(Required work)
Go over the data and keep only the lines that include "outcomes".

§ §

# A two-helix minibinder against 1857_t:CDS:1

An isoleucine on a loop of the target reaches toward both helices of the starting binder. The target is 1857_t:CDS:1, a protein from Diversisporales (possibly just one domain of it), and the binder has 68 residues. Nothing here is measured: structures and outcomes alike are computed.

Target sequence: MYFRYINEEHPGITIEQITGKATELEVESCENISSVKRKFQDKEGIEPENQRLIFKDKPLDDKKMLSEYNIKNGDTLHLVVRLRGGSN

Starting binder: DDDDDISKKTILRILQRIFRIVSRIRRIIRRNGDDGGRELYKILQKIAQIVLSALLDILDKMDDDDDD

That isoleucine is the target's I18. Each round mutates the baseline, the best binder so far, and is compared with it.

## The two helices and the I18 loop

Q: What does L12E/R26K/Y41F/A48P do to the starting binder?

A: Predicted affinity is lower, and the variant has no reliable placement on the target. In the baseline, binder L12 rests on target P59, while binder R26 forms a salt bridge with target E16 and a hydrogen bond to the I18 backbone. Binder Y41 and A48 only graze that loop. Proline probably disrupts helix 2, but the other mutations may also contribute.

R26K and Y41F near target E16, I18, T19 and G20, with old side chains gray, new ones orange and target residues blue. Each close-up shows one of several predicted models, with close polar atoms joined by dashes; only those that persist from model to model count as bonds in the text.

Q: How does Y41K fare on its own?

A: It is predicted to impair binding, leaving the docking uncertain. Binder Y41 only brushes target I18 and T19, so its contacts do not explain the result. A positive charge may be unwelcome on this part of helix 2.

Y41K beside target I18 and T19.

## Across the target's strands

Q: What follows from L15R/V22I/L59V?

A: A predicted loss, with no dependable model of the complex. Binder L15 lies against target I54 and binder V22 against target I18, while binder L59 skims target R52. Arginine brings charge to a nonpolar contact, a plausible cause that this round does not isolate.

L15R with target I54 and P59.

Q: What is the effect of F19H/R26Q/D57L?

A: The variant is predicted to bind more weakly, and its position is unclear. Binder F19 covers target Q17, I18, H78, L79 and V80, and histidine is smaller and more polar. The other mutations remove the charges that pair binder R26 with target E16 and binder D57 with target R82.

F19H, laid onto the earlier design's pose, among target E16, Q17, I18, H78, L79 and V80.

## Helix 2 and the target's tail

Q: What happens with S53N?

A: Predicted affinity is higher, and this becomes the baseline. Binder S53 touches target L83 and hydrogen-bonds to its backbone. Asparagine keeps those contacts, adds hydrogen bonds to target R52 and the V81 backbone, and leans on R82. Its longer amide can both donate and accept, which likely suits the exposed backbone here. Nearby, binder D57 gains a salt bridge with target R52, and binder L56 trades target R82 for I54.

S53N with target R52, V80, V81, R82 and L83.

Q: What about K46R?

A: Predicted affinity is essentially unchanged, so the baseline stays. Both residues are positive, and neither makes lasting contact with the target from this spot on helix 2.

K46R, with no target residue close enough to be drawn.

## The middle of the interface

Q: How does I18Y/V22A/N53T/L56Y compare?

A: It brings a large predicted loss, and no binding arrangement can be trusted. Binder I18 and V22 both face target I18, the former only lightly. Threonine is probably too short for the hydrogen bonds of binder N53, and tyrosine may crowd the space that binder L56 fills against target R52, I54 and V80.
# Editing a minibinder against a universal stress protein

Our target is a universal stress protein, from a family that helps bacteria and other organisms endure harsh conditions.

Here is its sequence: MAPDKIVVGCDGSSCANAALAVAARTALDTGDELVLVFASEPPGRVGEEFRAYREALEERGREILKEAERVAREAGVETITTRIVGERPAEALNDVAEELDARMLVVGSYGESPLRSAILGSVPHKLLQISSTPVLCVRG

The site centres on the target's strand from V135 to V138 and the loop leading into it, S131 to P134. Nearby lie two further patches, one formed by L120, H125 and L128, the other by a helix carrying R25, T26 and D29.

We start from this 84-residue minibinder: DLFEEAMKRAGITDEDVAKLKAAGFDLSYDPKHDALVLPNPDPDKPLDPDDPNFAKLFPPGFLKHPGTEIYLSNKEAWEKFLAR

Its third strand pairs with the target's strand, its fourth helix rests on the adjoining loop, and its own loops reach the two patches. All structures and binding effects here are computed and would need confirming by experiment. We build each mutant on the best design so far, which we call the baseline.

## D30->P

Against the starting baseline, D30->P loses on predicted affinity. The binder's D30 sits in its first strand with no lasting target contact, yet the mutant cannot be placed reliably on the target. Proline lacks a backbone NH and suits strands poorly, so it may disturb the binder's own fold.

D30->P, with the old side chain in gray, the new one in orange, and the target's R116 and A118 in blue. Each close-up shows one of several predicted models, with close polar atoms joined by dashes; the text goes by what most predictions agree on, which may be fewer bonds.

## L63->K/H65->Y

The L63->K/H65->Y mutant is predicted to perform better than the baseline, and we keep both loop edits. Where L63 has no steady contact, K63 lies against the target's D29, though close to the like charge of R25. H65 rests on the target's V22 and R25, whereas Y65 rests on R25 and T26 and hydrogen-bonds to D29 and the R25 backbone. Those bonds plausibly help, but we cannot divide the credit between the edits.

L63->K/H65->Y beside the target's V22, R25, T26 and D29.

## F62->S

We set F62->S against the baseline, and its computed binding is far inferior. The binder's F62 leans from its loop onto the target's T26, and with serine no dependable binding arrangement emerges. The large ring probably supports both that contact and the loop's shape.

§ §

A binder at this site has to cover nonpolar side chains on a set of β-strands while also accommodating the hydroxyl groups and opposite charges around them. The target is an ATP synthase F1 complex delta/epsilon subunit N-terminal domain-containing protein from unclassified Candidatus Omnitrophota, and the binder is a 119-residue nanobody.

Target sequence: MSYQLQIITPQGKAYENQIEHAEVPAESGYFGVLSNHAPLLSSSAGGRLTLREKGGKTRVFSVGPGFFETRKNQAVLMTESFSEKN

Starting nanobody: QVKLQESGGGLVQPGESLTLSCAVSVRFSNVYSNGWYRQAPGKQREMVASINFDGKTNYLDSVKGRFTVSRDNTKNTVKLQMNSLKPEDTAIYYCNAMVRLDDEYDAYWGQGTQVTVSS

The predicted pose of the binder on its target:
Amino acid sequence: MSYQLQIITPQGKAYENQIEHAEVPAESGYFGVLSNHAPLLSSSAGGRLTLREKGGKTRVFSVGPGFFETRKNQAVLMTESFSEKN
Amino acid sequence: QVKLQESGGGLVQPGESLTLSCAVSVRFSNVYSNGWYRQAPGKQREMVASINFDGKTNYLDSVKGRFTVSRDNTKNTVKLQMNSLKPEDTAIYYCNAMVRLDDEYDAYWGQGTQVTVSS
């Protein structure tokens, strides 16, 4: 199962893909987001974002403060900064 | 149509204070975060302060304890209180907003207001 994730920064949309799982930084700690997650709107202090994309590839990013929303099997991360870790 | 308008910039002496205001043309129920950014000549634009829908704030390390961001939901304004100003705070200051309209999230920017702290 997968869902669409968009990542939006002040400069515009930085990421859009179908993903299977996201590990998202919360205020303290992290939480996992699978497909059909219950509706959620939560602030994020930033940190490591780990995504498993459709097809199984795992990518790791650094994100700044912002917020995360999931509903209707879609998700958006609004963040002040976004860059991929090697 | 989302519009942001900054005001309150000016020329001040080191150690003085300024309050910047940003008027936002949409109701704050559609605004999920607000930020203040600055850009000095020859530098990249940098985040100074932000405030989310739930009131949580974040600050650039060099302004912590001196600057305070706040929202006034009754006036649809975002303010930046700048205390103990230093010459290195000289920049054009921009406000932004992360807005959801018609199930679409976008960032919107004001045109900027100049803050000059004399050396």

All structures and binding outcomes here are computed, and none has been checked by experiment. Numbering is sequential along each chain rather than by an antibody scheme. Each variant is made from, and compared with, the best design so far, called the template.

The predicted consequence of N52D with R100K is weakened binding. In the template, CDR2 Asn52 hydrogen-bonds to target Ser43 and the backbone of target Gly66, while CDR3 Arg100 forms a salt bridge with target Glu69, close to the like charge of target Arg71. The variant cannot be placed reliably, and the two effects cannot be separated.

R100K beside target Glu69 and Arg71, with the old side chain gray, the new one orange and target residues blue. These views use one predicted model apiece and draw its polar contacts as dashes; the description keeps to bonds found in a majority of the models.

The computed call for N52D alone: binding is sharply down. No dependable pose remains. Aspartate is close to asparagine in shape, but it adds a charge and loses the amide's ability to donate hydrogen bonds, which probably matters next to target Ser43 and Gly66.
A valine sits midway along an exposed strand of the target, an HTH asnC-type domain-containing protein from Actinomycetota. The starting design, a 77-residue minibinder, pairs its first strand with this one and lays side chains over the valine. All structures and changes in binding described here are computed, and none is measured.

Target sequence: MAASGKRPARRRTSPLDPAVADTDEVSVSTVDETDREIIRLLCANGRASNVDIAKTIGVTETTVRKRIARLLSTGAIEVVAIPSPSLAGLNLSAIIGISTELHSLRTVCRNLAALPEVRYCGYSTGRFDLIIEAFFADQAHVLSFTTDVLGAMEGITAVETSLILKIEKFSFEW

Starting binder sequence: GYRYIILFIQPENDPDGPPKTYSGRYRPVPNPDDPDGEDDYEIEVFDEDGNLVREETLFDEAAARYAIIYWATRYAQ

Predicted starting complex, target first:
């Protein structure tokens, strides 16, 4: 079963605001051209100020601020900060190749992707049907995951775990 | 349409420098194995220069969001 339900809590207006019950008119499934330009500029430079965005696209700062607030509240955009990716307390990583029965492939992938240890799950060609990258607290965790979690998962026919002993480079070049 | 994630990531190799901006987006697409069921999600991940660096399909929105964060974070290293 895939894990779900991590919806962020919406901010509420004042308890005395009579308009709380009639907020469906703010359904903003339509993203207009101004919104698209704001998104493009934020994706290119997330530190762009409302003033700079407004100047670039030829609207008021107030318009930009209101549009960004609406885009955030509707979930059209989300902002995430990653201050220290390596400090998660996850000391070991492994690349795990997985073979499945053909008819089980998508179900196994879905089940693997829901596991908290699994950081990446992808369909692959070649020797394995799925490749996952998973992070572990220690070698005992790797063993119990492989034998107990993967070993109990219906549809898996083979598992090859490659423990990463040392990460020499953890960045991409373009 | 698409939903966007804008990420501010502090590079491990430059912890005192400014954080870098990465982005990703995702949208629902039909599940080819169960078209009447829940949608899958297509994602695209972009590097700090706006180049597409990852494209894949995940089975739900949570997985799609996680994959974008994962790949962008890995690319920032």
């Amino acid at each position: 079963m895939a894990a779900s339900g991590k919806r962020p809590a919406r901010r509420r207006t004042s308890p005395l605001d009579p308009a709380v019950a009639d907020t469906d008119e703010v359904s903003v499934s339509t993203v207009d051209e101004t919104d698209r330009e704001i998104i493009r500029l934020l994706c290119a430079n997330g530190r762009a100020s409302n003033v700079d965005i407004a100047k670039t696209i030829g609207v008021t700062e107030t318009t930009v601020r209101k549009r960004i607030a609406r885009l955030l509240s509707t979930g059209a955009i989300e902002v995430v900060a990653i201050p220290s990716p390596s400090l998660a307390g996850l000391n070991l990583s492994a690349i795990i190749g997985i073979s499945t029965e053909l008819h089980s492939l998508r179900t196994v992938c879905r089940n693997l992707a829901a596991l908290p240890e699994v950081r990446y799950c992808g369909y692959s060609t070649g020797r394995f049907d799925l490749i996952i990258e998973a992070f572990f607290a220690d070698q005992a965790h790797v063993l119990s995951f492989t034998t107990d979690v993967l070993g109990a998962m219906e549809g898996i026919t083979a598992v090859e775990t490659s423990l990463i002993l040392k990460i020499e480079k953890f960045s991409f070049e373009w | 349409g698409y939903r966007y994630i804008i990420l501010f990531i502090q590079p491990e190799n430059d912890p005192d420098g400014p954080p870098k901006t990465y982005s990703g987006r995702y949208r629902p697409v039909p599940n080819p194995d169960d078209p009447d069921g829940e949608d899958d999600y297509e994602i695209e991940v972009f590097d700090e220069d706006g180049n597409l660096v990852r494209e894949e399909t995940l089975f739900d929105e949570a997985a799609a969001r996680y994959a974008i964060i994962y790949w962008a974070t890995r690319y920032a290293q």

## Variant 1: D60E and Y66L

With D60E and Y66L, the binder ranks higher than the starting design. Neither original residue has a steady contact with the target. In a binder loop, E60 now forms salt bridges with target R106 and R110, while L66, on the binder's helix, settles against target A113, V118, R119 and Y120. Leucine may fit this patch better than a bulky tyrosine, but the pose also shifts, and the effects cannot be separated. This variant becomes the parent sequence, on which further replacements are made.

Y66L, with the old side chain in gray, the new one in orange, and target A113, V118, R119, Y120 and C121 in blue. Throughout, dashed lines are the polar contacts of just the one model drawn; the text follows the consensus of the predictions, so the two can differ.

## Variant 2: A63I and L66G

§ §

(Written reply)
An isoleucine on a loop of the target reaches toward both helices of the starting binder. The target is 1857_t:CDS:1, a protein from Diversisporales (possibly just one domain of it), and the binder has 68 residues. Nothing here is measured: structures and outcomes alike are computed.
All structures and binding outcomes here are computed, and none has been checked by experiment. Numbering is sequential along each chain rather than by an antibody scheme. Each variant is made from, and compared with, the best design so far, called the template.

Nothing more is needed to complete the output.